◆ What you should do
Search the listing below for the line containing "The target was". From there through the line containing "Predicted starting complex, target", transcribe every line exactly, both ends included.

◆ Task material

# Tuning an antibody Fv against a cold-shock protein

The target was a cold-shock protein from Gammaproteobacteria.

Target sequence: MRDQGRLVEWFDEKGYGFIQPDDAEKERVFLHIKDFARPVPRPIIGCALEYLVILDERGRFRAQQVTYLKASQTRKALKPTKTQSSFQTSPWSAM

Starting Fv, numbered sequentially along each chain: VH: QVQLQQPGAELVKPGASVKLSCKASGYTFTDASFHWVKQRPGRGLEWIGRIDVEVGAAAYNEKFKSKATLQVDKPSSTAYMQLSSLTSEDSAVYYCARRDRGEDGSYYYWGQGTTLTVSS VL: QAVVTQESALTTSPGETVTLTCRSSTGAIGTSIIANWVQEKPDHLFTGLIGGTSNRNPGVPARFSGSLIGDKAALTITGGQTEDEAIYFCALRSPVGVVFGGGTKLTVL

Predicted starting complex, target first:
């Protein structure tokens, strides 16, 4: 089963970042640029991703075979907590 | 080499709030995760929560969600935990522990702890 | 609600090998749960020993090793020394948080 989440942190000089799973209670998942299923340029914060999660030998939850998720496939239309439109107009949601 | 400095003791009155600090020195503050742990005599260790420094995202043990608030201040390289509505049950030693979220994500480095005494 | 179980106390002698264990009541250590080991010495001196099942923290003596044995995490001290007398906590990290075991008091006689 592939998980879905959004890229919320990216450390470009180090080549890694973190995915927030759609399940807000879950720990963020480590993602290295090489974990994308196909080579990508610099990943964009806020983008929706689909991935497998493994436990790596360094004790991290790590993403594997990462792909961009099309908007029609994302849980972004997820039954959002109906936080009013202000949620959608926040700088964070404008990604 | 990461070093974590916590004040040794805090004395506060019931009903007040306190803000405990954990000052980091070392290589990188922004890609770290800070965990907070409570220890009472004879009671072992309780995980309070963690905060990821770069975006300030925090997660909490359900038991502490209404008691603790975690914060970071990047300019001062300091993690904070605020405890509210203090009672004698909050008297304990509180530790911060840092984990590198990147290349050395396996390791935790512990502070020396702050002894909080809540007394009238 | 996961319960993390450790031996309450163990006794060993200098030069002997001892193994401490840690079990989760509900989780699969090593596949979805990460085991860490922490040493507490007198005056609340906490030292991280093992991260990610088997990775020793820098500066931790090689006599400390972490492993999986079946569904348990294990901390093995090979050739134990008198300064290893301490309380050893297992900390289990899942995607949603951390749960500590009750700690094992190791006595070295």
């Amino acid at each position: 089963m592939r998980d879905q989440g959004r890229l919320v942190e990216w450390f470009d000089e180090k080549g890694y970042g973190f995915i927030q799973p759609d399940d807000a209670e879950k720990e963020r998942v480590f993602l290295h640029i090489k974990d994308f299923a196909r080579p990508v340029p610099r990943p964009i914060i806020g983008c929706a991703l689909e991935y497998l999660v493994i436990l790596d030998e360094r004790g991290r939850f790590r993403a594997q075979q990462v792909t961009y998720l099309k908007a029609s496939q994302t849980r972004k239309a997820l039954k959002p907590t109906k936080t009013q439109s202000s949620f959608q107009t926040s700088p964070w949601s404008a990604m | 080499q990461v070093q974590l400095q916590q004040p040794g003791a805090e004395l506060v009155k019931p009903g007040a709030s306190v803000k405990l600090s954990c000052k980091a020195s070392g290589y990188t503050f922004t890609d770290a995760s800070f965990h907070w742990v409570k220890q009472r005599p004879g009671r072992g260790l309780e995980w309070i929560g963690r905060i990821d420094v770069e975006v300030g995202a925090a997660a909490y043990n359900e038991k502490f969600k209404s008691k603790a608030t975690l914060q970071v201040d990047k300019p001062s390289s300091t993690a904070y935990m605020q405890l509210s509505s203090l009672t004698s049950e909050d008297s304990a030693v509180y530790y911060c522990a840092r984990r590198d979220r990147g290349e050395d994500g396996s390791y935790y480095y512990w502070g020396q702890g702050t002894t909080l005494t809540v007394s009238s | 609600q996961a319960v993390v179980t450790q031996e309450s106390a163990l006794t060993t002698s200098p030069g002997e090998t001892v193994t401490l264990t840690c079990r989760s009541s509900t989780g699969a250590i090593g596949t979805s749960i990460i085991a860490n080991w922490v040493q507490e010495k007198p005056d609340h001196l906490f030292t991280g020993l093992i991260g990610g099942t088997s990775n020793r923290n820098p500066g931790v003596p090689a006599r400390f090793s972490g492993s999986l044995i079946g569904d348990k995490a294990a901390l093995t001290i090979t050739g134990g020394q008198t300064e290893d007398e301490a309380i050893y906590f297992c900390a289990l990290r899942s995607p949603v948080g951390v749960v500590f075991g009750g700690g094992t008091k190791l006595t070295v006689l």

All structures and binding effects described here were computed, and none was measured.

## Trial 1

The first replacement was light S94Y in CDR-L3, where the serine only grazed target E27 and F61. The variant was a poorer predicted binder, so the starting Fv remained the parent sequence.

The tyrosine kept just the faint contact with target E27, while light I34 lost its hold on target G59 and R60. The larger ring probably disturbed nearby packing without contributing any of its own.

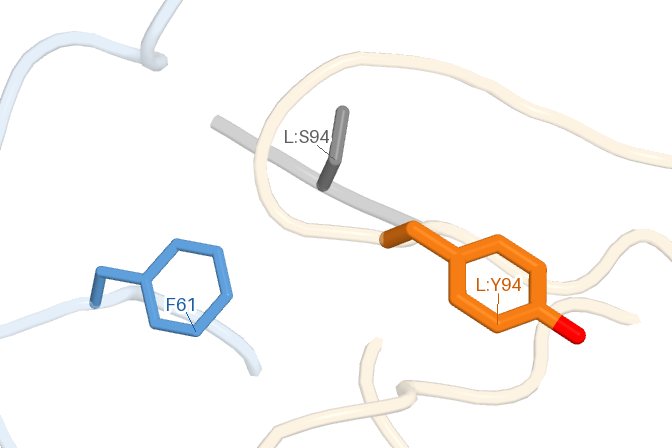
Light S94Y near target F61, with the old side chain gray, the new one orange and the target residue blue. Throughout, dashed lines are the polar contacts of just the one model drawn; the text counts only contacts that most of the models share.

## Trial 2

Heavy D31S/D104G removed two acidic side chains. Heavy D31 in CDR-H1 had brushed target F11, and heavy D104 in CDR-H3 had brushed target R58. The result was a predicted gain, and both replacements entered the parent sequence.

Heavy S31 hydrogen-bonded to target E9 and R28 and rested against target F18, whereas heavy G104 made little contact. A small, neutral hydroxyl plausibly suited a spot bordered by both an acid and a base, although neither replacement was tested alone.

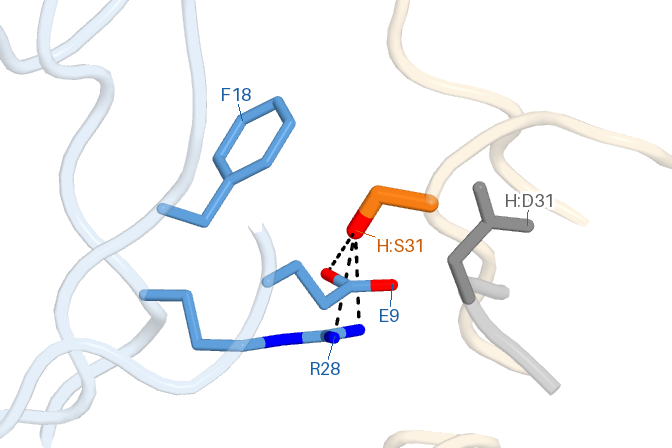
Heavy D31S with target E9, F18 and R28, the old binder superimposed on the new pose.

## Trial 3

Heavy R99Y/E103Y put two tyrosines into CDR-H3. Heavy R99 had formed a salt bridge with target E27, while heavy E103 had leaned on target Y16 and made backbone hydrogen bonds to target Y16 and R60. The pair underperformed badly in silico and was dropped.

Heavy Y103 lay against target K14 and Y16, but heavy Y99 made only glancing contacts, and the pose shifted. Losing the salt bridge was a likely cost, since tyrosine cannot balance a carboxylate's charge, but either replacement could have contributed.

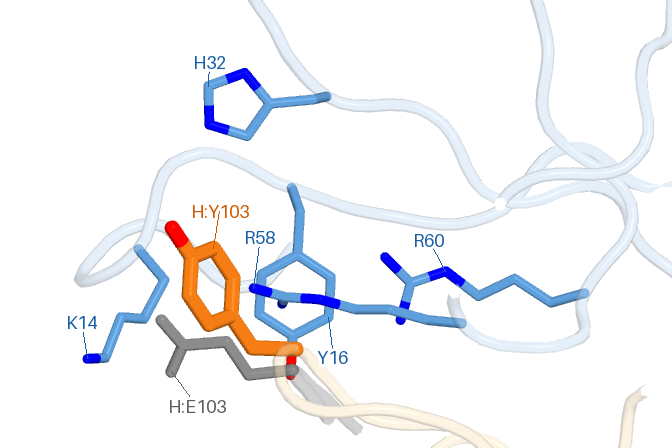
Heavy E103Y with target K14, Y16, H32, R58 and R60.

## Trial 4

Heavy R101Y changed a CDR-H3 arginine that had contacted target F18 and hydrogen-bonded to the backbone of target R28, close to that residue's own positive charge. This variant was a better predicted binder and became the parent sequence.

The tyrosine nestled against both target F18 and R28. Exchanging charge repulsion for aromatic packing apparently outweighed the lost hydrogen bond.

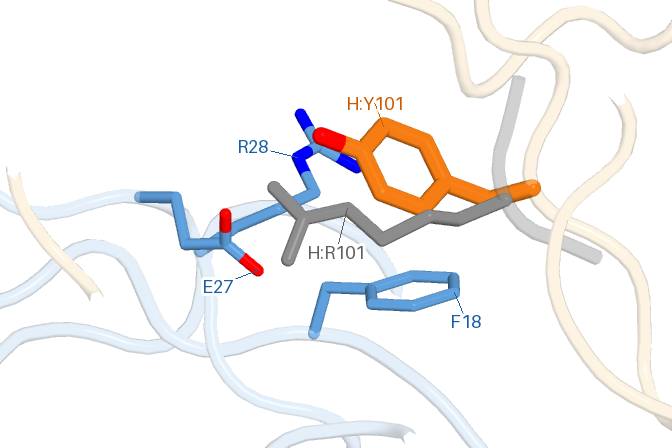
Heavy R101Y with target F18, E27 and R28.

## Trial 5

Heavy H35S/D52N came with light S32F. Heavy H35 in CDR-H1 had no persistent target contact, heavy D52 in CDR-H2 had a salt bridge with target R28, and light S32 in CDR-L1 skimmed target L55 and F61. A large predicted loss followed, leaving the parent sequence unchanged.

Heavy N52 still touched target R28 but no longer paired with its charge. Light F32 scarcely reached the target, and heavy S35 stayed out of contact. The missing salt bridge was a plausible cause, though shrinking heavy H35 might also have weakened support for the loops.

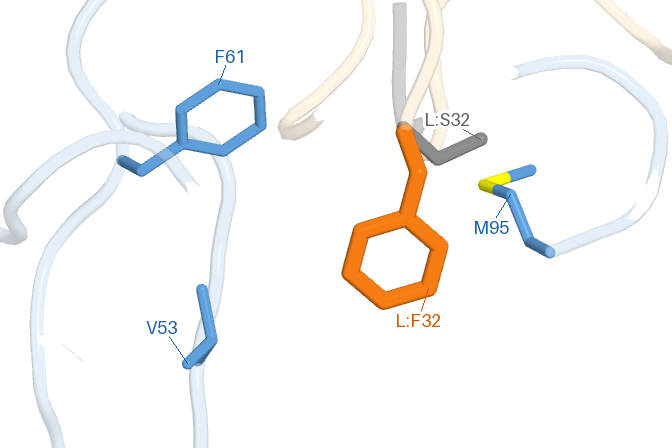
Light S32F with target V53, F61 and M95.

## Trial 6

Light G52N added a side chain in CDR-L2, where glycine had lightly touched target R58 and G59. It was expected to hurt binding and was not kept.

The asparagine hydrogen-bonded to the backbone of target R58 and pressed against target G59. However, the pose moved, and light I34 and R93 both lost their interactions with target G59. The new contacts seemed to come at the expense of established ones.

◆ Result for this exercise
The target was a cold-shock protein from Gammaproteobacteria.

Target sequence: MRDQGRLVEWFDEKGYGFIQPDDAEKERVFLHIKDFARPVPRPIIGCALEYLVILDERGRFRAQQVTYLKASQTRKALKPTKTQSSFQTSPWSAM

Starting Fv, numbered sequentially along each chain: VH: QVQLQQPGAELVKPGASVKLSCKASGYTFTDASFHWVKQRPGRGLEWIGRIDVEVGAAAYNEKFKSKATLQVDKPSSTAYMQLSSLTSEDSAVYYCARRDRGEDGSYYYWGQGTTLTVSS VL: QAVVTQESALTTSPGETVTLTCRSSTGAIGTSIIANWVQEKPDHLFTGLIGGTSNRNPGVPARFSGSLIGDKAALTITGGQTEDEAIYFCALRSPVGVVFGGGTKLTVL

Predicted starting complex, target first:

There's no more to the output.